Find all lines in the records that include the word "MSKLEEFIEVLEENFGSEFRDFKDLVKIYPYDEYFDFIIDLIKKLIKKEIEKGISVDEAVKKALKVLKSFLNN", and copy them out.

Source data:
★ ★ ★ ★ ★ ★ ★
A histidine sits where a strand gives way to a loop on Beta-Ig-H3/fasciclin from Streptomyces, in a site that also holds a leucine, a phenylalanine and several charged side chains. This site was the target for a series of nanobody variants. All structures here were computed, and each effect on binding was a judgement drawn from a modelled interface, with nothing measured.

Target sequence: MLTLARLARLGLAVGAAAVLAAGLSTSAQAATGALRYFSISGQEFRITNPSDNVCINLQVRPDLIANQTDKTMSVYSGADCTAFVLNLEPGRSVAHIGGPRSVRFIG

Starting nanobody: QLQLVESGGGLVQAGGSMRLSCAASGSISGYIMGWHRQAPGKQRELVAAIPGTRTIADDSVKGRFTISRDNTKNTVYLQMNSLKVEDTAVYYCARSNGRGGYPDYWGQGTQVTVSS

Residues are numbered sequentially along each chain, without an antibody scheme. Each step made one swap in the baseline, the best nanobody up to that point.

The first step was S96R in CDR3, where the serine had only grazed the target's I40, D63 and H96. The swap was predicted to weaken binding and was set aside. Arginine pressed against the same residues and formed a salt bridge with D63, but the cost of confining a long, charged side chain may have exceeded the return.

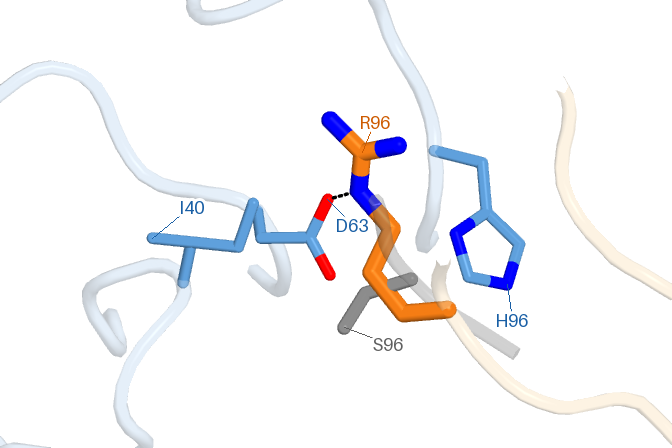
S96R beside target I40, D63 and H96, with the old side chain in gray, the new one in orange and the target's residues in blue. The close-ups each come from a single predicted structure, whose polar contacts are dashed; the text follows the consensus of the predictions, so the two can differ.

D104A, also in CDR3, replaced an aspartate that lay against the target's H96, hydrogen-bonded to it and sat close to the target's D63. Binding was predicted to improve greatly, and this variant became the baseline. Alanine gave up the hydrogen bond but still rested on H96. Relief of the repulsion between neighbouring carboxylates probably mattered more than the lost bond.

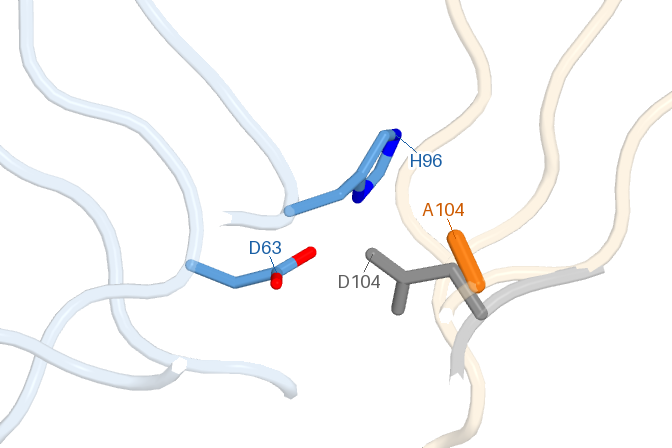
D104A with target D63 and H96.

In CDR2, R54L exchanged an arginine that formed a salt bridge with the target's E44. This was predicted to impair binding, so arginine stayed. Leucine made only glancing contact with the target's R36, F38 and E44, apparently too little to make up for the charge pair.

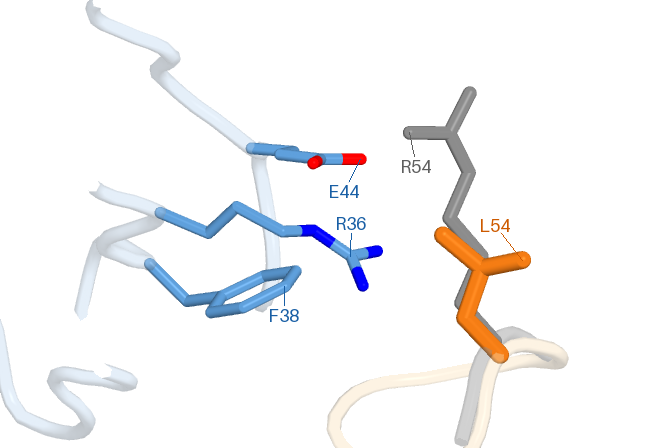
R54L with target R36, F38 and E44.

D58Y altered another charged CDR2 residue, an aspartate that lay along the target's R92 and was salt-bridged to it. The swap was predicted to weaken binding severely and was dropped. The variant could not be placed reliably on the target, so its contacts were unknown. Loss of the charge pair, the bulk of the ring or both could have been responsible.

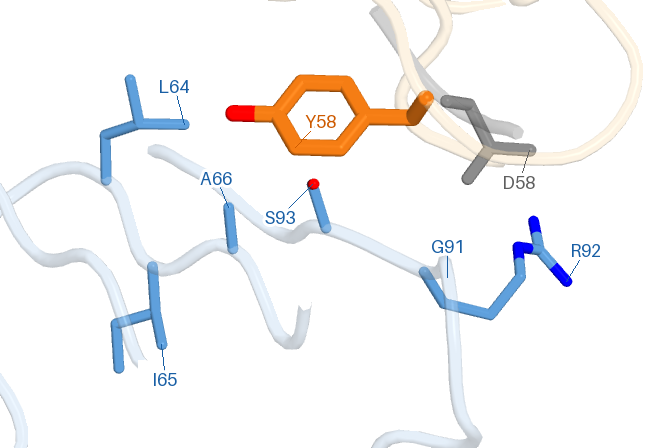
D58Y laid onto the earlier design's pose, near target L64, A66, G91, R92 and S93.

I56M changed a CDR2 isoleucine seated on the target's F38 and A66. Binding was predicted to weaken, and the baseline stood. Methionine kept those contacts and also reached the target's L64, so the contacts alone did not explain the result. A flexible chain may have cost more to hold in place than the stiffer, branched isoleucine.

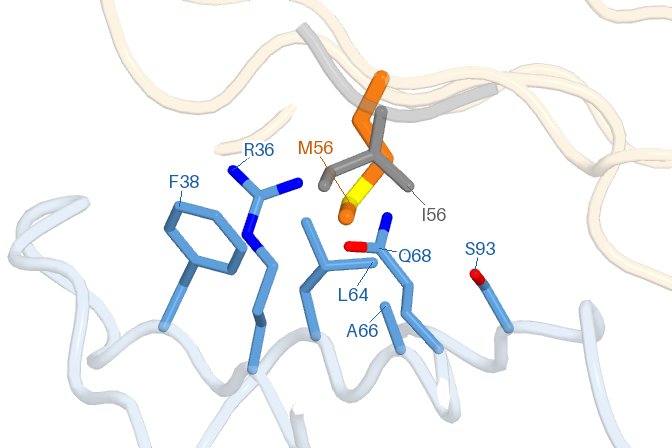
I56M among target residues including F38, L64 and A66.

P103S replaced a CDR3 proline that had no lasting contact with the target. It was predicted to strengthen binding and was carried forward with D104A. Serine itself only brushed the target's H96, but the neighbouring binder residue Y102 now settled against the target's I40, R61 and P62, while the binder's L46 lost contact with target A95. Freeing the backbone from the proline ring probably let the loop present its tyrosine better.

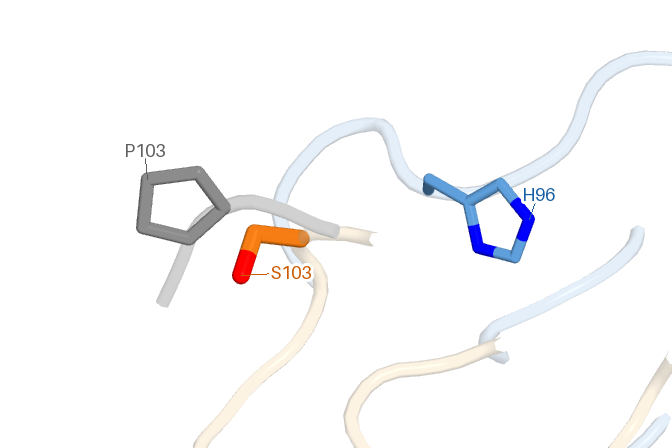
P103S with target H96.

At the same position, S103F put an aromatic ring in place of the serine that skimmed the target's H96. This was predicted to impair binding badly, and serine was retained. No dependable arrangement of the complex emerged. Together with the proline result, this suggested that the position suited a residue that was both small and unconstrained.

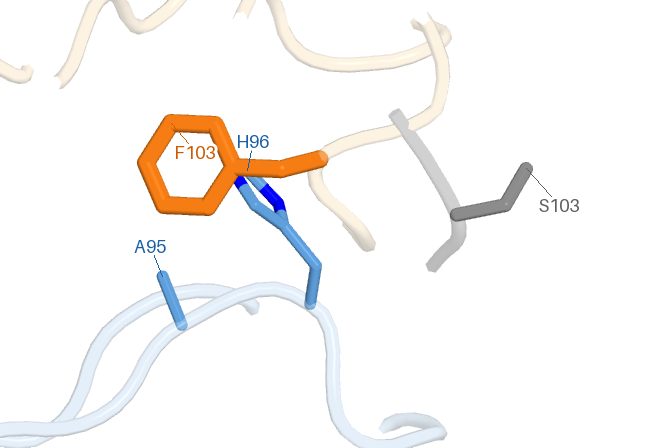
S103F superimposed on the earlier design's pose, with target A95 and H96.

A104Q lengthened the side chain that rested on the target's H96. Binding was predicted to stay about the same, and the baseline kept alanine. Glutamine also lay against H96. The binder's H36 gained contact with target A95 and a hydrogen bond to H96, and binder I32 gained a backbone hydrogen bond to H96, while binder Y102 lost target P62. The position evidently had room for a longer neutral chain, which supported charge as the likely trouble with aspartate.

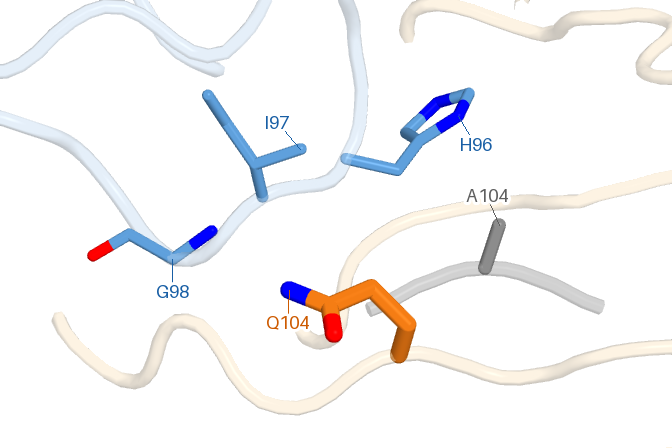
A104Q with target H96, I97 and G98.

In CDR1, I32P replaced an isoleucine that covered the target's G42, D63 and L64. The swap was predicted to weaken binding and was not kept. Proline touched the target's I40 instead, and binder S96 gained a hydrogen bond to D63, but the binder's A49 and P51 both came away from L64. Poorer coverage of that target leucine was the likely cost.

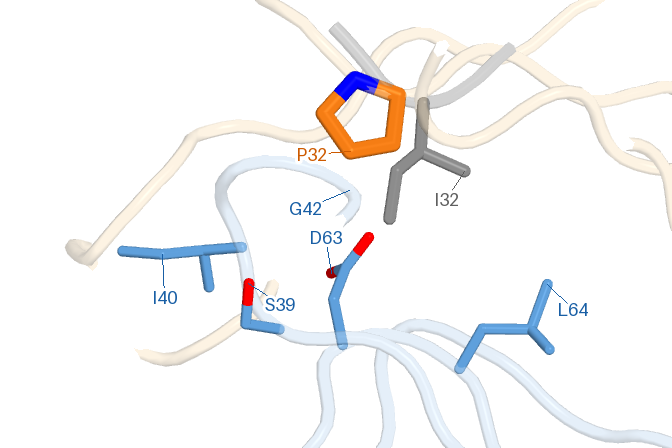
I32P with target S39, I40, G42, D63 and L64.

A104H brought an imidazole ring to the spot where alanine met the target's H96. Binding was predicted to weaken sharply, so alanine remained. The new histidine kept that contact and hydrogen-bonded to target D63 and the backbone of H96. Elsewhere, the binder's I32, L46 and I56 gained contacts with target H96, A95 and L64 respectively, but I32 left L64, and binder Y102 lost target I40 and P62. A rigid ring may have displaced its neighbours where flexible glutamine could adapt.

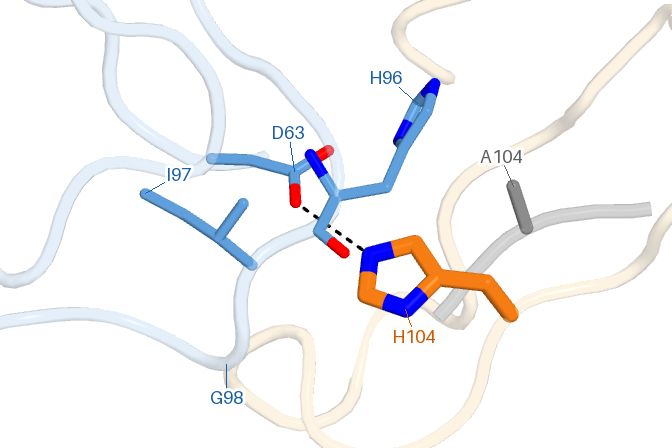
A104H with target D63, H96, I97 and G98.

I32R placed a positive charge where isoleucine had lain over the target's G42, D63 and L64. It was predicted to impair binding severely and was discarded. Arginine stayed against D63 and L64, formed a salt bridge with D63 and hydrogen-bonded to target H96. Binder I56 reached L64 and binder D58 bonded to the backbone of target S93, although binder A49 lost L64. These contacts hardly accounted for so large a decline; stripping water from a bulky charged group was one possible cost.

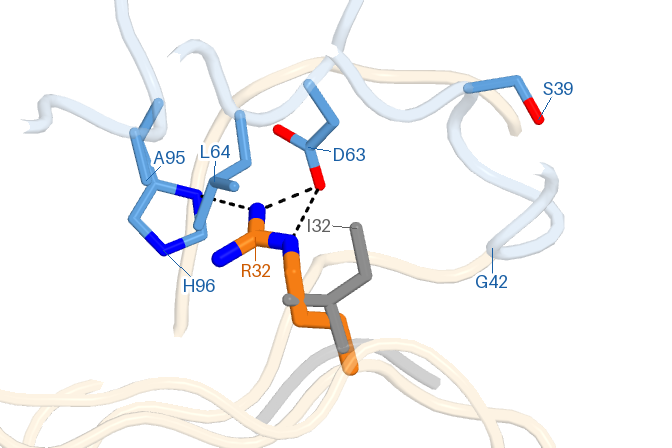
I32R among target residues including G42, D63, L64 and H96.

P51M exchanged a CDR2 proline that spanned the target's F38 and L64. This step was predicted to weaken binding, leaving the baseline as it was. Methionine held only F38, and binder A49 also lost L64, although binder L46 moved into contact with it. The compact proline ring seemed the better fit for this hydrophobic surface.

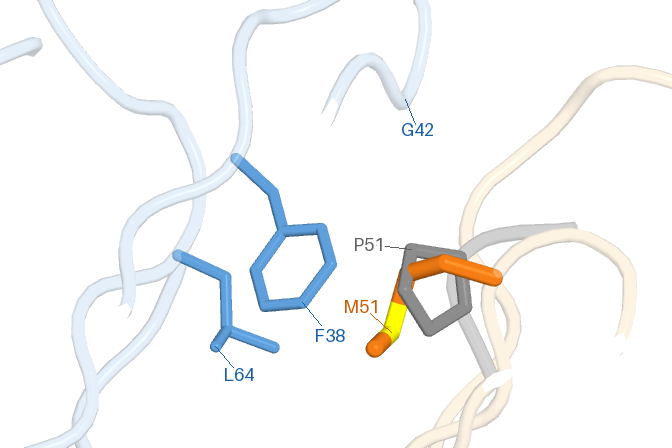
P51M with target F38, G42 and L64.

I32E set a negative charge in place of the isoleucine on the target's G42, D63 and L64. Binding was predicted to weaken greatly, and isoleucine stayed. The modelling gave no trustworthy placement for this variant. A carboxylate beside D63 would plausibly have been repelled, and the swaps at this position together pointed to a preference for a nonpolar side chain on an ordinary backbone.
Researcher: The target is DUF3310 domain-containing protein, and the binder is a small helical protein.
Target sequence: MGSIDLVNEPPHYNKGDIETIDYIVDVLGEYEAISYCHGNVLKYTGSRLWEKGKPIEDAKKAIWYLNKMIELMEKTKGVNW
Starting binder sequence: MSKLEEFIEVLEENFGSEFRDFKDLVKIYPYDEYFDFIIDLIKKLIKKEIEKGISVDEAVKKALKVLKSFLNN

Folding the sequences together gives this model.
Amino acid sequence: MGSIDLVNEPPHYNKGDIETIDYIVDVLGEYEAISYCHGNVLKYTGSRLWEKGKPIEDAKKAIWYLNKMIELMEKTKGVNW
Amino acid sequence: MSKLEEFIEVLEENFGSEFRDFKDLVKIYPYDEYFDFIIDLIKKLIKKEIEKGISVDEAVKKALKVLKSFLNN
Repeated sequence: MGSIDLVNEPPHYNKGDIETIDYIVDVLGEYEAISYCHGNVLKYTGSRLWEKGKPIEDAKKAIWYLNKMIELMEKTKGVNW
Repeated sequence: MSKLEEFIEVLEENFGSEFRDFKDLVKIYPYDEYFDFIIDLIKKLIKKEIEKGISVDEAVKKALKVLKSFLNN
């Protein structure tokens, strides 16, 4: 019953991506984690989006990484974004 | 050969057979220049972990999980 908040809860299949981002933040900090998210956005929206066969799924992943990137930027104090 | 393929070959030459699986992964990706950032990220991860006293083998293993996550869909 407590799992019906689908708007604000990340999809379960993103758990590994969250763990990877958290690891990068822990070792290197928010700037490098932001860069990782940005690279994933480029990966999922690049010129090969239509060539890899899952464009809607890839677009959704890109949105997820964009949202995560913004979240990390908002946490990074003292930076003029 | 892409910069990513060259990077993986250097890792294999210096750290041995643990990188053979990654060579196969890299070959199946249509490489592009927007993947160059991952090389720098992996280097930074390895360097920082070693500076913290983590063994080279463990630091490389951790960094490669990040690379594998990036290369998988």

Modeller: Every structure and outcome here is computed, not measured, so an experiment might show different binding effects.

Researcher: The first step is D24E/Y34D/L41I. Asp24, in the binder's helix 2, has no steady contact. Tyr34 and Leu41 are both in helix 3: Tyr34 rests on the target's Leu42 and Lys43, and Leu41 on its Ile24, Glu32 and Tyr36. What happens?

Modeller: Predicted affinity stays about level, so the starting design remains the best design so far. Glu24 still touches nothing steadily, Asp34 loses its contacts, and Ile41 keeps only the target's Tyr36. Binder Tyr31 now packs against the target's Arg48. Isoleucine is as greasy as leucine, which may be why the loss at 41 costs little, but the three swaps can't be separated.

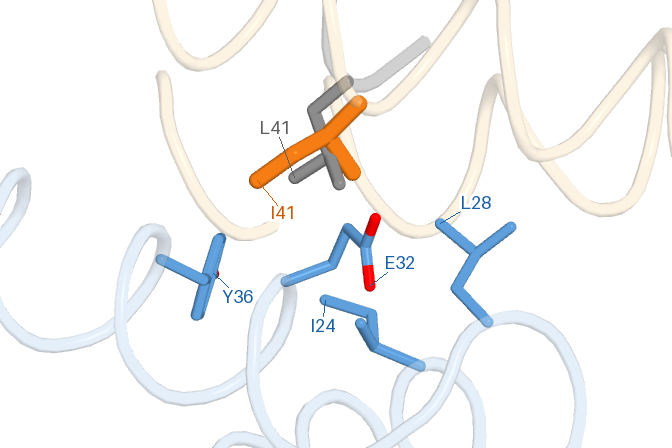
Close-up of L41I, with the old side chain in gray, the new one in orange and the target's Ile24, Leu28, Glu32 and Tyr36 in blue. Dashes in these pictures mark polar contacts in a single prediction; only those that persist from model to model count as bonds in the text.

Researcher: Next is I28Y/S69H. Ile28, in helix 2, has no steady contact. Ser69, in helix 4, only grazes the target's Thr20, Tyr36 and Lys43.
★ ★ ★ ★ ★ ★ ★
* **Result of the exercise**
Starting binder sequence: MSKLEEFIEVLEENFGSEFRDFKDLVKIYPYDEYFDFIIDLIKKLIKKEIEKGISVDEAVKKALKVLKSFLNN
Amino acid sequence: MSKLEEFIEVLEENFGSEFRDFKDLVKIYPYDEYFDFIIDLIKKLIKKEIEKGISVDEAVKKALKVLKSFLNN
Repeated sequence: MSKLEEFIEVLEENFGSEFRDFKDLVKIYPYDEYFDFIIDLIKKLIKKEIEKGISVDEAVKKALKVLKSFLNN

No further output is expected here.